• [Instructions to follow]: In the listing below, find the line containing "Modeller: That also" and the line containing "Researcher: What about V45S+F49Q+L71I?". Repeat exactly those two lines and every line between them.

• [Source records]:
= Beginning of Section =

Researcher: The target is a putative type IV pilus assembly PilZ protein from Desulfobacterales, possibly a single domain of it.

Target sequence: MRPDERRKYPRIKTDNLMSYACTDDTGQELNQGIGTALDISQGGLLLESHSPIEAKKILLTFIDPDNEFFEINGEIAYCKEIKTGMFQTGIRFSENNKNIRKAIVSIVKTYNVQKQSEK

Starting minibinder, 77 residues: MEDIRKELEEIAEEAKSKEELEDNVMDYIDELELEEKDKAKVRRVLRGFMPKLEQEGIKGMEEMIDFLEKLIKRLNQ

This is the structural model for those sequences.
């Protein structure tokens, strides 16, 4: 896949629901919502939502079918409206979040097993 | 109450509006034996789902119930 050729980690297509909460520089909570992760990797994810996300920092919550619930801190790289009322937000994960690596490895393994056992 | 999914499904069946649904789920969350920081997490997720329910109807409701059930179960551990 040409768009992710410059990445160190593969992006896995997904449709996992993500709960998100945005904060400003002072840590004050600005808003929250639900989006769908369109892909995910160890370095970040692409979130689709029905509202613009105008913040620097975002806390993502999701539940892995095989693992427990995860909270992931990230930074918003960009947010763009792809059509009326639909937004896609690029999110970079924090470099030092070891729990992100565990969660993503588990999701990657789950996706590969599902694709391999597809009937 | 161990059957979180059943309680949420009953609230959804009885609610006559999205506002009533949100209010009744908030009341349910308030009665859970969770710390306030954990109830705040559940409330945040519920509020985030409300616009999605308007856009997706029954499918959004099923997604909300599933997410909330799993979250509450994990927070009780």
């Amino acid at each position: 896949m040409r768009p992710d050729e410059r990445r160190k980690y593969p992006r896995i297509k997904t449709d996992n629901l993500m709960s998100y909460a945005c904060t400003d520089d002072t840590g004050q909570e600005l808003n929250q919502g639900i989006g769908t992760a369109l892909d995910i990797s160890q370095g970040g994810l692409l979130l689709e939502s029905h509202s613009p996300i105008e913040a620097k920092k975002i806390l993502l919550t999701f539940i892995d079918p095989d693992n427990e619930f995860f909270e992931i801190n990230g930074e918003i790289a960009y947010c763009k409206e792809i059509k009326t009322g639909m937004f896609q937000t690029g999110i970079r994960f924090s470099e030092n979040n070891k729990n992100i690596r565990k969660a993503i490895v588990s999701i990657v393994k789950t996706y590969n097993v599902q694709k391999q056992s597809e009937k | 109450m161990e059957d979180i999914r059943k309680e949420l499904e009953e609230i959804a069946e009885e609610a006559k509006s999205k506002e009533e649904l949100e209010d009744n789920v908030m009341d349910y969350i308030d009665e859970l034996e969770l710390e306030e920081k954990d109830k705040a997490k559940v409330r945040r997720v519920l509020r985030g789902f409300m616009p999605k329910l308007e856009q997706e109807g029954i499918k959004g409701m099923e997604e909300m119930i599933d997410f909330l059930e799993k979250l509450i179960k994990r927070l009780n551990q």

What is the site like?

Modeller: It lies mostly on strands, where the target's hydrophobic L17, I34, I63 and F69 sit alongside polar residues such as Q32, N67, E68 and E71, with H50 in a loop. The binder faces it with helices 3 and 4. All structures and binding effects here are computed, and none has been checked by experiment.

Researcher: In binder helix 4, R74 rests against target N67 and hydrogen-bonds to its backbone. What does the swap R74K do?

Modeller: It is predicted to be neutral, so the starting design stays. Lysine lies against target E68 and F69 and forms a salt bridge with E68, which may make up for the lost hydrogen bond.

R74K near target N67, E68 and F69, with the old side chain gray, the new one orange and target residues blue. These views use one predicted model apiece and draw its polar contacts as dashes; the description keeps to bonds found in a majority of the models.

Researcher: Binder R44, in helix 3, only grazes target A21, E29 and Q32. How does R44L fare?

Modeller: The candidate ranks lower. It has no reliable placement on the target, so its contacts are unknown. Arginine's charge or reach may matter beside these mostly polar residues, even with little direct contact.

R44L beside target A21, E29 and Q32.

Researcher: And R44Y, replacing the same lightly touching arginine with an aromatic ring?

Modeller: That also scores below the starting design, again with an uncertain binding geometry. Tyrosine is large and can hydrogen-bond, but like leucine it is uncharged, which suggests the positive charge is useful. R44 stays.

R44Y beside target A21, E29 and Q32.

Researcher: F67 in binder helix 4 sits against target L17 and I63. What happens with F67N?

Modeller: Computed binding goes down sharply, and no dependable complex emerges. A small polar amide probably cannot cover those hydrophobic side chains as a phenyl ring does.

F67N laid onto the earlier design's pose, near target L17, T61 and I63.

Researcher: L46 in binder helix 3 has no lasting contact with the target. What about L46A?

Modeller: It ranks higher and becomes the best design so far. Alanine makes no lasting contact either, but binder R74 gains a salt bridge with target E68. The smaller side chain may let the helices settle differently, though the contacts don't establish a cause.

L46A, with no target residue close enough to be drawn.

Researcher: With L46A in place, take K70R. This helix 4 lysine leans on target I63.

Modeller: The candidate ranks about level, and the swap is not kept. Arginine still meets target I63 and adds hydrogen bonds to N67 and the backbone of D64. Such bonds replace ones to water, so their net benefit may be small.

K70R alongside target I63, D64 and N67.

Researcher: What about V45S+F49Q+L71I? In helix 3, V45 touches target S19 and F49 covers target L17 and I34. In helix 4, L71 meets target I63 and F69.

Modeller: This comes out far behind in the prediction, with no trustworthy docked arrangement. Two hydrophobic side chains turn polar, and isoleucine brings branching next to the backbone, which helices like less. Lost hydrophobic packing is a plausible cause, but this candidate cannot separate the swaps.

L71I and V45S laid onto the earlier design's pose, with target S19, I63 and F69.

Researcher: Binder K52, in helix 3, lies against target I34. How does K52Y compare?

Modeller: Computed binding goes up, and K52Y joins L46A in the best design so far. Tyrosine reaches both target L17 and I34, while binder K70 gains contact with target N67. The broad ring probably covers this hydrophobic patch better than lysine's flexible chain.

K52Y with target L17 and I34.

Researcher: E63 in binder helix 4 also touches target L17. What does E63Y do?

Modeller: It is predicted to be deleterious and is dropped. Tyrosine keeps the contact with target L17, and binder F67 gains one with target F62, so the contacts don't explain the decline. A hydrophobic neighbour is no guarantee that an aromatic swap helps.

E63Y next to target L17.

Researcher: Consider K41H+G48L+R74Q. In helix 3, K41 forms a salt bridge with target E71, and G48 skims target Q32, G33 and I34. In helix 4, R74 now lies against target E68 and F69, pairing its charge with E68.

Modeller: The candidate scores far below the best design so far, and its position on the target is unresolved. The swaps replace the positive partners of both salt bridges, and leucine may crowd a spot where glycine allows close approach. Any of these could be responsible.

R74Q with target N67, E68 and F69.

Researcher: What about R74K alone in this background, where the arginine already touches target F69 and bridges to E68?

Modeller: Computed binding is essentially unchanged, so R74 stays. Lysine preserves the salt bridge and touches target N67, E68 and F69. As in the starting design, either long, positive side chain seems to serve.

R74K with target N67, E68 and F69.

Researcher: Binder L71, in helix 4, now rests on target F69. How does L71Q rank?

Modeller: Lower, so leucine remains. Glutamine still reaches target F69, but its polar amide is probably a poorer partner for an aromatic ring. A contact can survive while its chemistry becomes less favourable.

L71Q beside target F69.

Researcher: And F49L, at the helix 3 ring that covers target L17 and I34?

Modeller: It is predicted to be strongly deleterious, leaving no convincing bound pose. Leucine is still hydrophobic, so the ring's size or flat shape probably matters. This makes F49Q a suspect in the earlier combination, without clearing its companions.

= End of Section =
= Beginning of Section =

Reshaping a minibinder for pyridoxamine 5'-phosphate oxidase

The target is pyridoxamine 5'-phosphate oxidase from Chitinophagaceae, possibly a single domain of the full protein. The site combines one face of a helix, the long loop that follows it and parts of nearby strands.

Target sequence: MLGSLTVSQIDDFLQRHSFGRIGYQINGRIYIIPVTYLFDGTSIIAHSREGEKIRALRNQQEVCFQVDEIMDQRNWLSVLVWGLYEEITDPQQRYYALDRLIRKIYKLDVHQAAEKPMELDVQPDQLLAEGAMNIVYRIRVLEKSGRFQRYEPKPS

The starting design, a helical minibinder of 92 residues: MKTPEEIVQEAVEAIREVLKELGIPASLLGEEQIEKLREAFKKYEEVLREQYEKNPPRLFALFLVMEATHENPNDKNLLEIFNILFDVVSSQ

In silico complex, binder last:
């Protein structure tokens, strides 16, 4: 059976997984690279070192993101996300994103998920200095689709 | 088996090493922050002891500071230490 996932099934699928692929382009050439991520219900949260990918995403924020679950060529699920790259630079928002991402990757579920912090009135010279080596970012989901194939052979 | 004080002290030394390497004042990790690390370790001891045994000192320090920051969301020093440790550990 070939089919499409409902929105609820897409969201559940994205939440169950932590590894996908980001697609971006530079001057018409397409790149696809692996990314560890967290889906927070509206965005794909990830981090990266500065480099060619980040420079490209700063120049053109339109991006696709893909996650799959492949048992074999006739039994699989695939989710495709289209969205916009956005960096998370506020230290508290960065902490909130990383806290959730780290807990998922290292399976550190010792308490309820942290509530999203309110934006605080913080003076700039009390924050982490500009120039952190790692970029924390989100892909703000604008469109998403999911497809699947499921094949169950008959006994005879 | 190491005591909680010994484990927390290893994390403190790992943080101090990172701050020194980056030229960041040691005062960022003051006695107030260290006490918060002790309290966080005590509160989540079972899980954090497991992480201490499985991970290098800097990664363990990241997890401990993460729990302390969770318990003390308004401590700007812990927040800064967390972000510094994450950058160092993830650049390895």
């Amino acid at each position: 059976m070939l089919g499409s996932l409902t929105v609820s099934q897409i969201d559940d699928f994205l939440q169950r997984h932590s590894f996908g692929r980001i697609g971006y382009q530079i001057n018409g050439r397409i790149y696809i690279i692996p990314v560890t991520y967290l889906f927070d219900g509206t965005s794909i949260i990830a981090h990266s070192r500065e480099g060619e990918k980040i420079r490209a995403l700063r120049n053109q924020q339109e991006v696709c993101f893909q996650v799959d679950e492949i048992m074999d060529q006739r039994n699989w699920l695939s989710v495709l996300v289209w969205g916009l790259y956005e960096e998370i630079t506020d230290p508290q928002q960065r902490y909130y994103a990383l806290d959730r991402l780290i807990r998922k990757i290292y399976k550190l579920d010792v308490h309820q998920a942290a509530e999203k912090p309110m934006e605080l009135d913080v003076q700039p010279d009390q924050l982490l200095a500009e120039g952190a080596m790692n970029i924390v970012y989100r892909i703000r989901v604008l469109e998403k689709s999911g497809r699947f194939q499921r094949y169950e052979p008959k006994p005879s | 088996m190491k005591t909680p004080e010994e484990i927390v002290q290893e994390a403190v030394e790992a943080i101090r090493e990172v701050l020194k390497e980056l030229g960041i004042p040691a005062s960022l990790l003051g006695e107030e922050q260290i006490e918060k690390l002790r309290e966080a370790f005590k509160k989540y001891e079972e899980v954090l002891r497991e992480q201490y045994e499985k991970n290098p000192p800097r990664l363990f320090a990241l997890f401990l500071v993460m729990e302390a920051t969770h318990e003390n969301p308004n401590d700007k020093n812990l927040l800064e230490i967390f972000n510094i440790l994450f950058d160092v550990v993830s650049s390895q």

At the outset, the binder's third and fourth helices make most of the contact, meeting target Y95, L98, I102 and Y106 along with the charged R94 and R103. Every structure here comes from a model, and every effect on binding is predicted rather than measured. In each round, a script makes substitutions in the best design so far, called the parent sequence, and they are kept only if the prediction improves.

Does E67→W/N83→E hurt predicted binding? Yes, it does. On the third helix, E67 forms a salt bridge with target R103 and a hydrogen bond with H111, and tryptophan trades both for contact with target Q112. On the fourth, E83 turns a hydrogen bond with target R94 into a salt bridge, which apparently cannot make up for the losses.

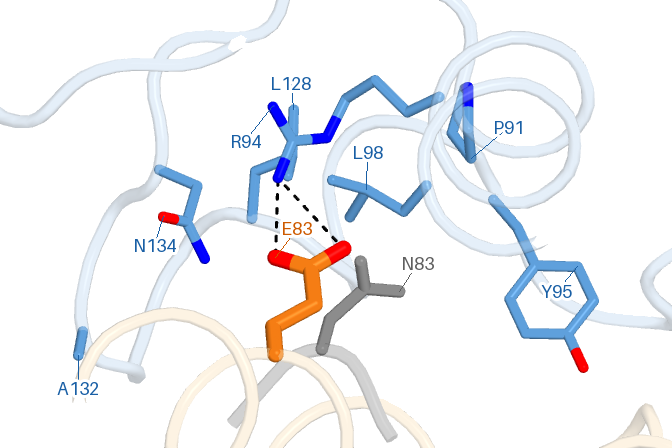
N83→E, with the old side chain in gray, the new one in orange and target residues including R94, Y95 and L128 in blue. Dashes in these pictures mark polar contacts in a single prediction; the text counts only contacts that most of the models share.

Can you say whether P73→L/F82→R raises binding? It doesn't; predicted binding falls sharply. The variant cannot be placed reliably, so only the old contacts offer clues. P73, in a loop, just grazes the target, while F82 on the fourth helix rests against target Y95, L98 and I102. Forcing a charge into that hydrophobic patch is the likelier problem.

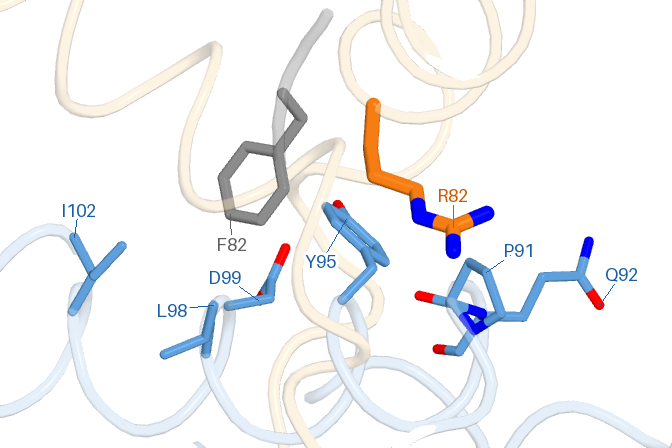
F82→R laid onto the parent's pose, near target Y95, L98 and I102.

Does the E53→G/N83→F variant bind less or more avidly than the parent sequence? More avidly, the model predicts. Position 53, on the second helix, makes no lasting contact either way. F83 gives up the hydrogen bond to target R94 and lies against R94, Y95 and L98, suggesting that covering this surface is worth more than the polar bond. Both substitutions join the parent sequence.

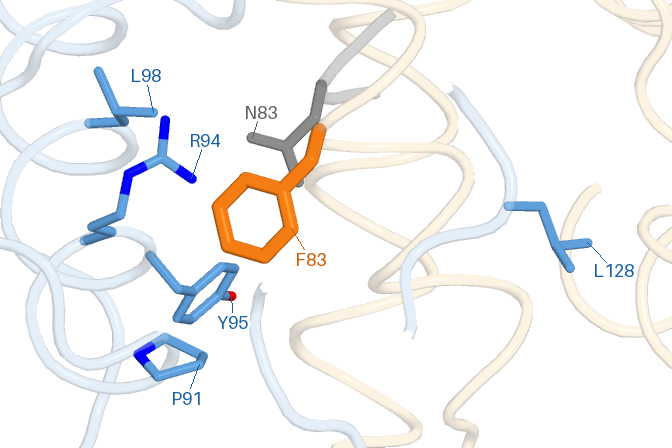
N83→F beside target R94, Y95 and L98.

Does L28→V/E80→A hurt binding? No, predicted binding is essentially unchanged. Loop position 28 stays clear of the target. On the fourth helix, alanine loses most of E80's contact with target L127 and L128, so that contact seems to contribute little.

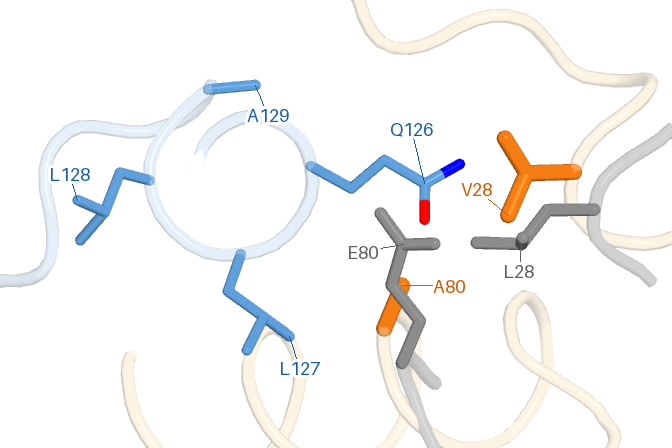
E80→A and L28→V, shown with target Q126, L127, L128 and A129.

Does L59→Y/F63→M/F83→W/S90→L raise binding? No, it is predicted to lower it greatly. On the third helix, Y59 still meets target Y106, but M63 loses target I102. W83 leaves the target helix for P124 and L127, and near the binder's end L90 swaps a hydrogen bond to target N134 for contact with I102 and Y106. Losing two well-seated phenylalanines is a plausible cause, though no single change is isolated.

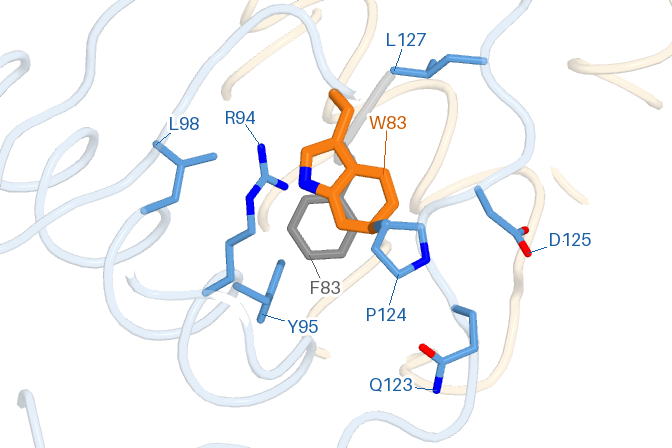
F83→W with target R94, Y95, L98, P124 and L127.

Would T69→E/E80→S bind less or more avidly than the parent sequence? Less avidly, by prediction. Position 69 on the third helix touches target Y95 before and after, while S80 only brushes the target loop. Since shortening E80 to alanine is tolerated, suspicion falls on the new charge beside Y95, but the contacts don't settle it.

= End of Section =

• [Exercise answer]:
Modeller: That also scores below the starting design, again with an uncertain binding geometry. Tyrosine is large and can hydrogen-bond, but like leucine it is uncharged, which suggests the positive charge is useful. R44 stays.

R44Y beside target A21, E29 and Q32.

Researcher: F67 in binder helix 4 sits against target L17 and I63. What happens with F67N?

Modeller: Computed binding goes down sharply, and no dependable complex emerges. A small polar amide probably cannot cover those hydrophobic side chains as a phenyl ring does.

F67N laid onto the earlier design's pose, near target L17, T61 and I63.

Researcher: L46 in binder helix 3 has no lasting contact with the target. What about L46A?

Modeller: It ranks higher and becomes the best design so far. Alanine makes no lasting contact either, but binder R74 gains a salt bridge with target E68. The smaller side chain may let the helices settle differently, though the contacts don't establish a cause.

L46A, with no target residue close enough to be drawn.

Researcher: With L46A in place, take K70R. This helix 4 lysine leans on target I63.

Modeller: The candidate ranks about level, and the swap is not kept. Arginine still meets target I63 and adds hydrogen bonds to N67 and the backbone of D64. Such bonds replace ones to water, so their net benefit may be small.

K70R alongside target I63, D64 and N67.

Researcher: What about V45S+F49Q+L71I? In helix 3, V45 touches target S19 and F49 covers target L17 and I34. In helix 4, L71 meets target I63 and F69.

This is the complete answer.